Methods: We analyzed hospital discharge data for 11,879 patients aged 18+ years with a principal diagnosis of STEMI. Infections were identified through secondary diagnosis fields coded to ICD 9-CM, using CDC surveillance guidelines. Sociodemographic characteristics, risk factors, co-morbidities, procedures, complications and mortality were also identified. We used logistic regression modeling to examine and adjust for multiple potential predictors of any infection, bloodstream infection (BSI), pneumonia, surgical site infection (SSI), and urinary tract infection (UTI).
Results: We found 2,562 infections among 16.6% of STEMI patients and 6.2% of patients had two or more infections. UTI was the most prevalent type (6.0%), pneumonia (4.6%), miscellaneous infection (4.2%), SSI (4.1%) and BSI (2.6%). Overall, infected STEMI patients had a significantly greater likelihood of potential complications. Patients with BSIs had the longest length of stay and the highest mortality rate. They were 5 times as likely to remain hospitalized for more than 7 days (75.7% vs. 15.5%, p<.0001) and were 5 times as likely to die prior to discharge (31.3% vs. 6.5%, p<.0001). Patients with pneumonia were 4 times more likely to stay hospitalized longer than 7 days (65.5% vs. 155%, p<.0001) and 3 times more likely to die prior to discharge (19.6% vs. 6.5%, p<.0001). Infected STEMI patients had a much higher likelihood of mechanical ventilation and acute renal and heart failure. Notably, patients with miscellaneous infections, not those with pneumonia, had the greatest risk of mechanical ventilation (25.1% vs. 5.4%, p<.0001).
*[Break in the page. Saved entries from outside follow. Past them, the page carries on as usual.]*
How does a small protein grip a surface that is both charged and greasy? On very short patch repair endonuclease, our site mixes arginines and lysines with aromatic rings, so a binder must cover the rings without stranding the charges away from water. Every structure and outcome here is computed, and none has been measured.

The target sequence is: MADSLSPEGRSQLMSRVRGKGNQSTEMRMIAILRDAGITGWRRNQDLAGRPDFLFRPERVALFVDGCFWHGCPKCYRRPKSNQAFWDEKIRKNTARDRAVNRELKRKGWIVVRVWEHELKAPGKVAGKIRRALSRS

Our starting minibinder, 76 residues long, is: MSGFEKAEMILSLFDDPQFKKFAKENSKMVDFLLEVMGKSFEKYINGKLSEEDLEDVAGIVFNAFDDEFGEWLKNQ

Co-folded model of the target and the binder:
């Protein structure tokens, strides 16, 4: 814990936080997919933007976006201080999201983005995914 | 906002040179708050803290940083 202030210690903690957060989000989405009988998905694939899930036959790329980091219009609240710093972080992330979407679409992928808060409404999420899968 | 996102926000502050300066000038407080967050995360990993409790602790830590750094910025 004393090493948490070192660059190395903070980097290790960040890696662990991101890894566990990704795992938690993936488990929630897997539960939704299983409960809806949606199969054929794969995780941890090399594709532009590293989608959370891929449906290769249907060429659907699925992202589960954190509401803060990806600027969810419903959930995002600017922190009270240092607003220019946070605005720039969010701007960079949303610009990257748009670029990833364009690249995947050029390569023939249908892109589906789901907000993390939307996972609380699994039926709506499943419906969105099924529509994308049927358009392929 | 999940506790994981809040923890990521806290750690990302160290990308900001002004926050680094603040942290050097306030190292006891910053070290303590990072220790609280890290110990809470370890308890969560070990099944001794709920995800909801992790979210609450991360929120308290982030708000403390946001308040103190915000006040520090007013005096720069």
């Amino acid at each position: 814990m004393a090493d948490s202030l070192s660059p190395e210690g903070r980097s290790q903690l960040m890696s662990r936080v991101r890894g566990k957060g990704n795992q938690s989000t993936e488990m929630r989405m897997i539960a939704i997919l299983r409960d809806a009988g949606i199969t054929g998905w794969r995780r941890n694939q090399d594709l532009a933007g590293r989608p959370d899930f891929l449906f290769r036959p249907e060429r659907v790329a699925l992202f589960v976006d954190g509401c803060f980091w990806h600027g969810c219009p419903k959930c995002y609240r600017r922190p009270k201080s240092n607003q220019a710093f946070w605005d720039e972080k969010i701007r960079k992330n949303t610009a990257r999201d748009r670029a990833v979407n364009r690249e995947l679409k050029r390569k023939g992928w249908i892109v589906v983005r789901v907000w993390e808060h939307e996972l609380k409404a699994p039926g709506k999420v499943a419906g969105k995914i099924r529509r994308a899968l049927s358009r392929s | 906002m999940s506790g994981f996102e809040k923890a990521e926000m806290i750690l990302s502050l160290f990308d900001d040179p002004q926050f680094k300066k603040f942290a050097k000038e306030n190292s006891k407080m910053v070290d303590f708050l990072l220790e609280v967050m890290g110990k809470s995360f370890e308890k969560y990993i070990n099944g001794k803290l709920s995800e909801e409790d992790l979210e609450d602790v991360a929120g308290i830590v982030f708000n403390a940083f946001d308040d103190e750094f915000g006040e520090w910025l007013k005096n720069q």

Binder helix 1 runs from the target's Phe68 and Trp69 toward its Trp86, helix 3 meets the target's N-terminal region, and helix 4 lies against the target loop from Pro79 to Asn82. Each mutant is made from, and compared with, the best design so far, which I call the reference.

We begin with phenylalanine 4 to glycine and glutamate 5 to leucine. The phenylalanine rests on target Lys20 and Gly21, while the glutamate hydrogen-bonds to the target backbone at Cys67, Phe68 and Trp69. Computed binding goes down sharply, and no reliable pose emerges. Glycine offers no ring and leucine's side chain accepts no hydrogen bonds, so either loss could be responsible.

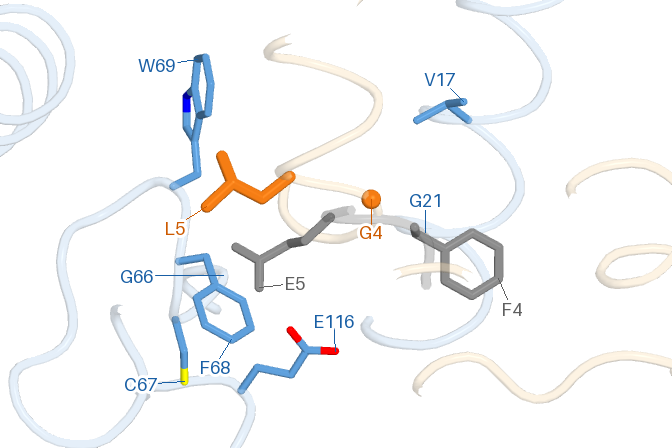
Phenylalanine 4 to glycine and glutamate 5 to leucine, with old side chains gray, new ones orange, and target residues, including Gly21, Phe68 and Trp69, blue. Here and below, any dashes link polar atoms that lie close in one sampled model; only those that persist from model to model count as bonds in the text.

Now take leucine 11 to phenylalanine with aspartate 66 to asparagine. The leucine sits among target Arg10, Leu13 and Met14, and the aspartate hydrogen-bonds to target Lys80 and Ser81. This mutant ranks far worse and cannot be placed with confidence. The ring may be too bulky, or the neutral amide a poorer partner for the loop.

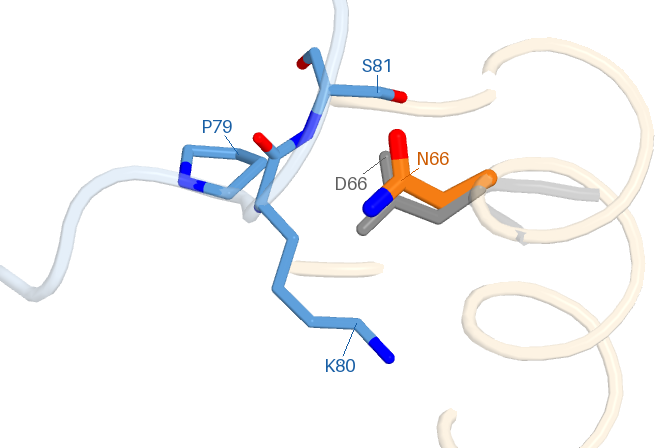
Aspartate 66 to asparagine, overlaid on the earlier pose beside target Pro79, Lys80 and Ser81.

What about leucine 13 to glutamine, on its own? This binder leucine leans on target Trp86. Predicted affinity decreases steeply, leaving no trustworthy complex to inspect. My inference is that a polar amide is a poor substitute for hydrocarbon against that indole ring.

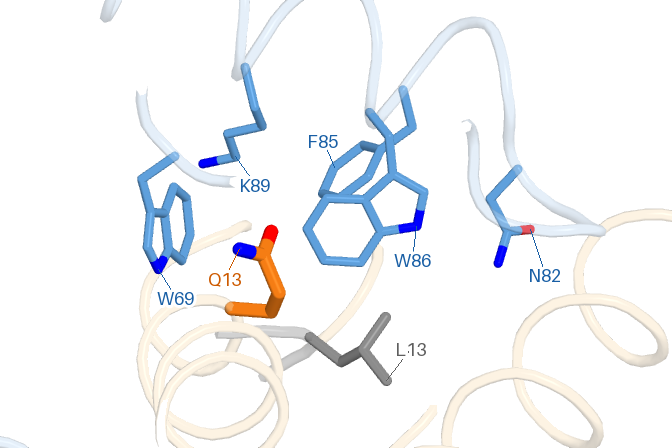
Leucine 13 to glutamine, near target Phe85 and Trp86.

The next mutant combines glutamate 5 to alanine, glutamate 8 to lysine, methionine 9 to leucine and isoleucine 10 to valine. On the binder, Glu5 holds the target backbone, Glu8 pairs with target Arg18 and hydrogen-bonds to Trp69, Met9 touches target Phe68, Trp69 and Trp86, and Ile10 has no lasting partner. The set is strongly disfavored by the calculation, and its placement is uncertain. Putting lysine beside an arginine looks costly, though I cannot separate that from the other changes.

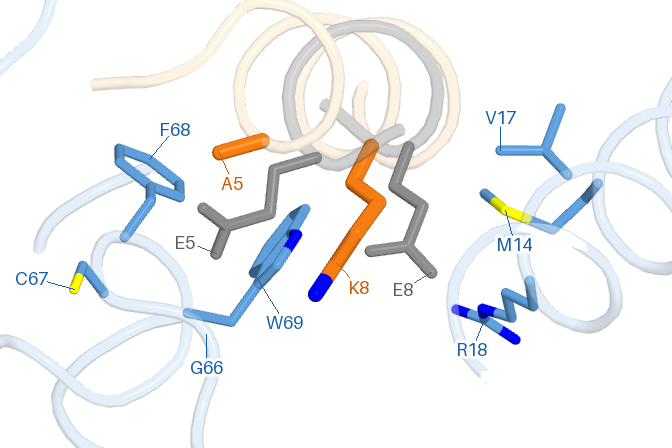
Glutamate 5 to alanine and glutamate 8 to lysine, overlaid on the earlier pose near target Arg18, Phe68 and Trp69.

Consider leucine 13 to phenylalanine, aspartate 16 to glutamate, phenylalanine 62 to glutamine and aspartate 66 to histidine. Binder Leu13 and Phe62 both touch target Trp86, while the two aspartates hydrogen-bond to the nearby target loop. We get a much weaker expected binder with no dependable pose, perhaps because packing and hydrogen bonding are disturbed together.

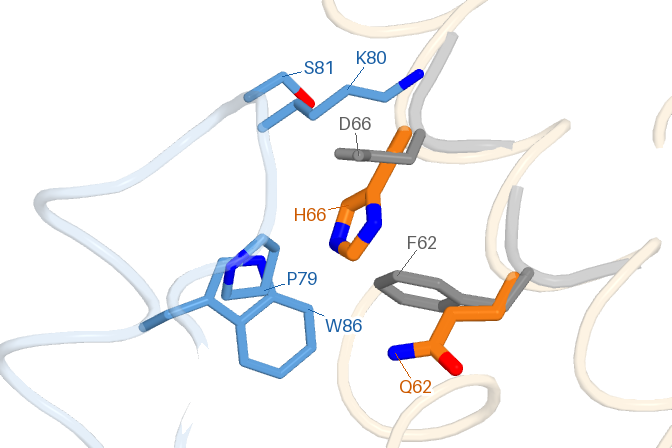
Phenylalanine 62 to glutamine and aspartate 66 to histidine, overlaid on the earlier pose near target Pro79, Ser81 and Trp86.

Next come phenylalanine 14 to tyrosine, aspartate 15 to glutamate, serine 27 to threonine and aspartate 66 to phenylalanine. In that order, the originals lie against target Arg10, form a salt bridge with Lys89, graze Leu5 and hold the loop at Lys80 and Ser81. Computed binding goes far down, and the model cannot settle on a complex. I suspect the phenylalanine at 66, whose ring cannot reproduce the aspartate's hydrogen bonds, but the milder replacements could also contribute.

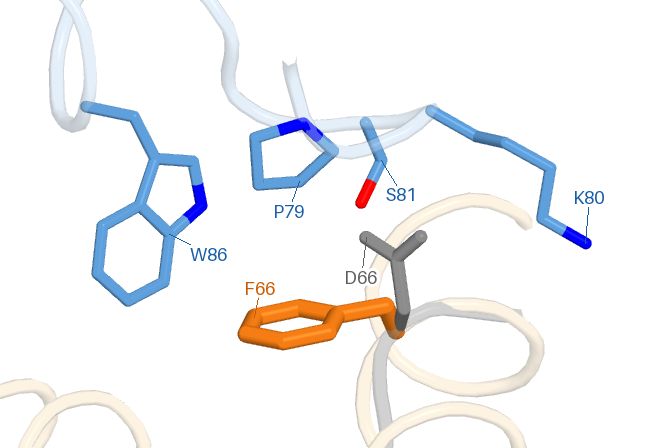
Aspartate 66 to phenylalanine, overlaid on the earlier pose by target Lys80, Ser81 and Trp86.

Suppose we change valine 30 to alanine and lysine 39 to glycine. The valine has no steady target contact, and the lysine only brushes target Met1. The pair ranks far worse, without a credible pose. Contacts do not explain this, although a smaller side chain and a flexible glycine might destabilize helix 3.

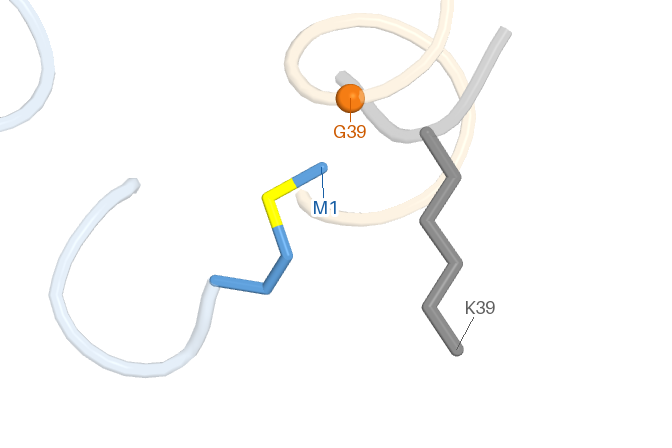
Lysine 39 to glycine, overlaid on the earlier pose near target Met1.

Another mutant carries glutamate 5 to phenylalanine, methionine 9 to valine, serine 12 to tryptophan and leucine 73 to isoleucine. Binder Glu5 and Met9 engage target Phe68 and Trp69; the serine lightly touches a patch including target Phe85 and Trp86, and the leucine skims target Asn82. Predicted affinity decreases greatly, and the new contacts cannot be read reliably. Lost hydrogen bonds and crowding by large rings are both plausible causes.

Conclusions: Our study identified important infectious complications among STEMI patients that prolonged recovery and/or increased mortality. Further research is needed to reduce the occurrence of in-hospital mortality among this high-risk population.
This research has received full or partial funding support from the American Heart Association, Greater Southeast Affiliate (Alabama, Florida, Georgia, Louisiana, Mississippi, Puerto Rico & Tennessee).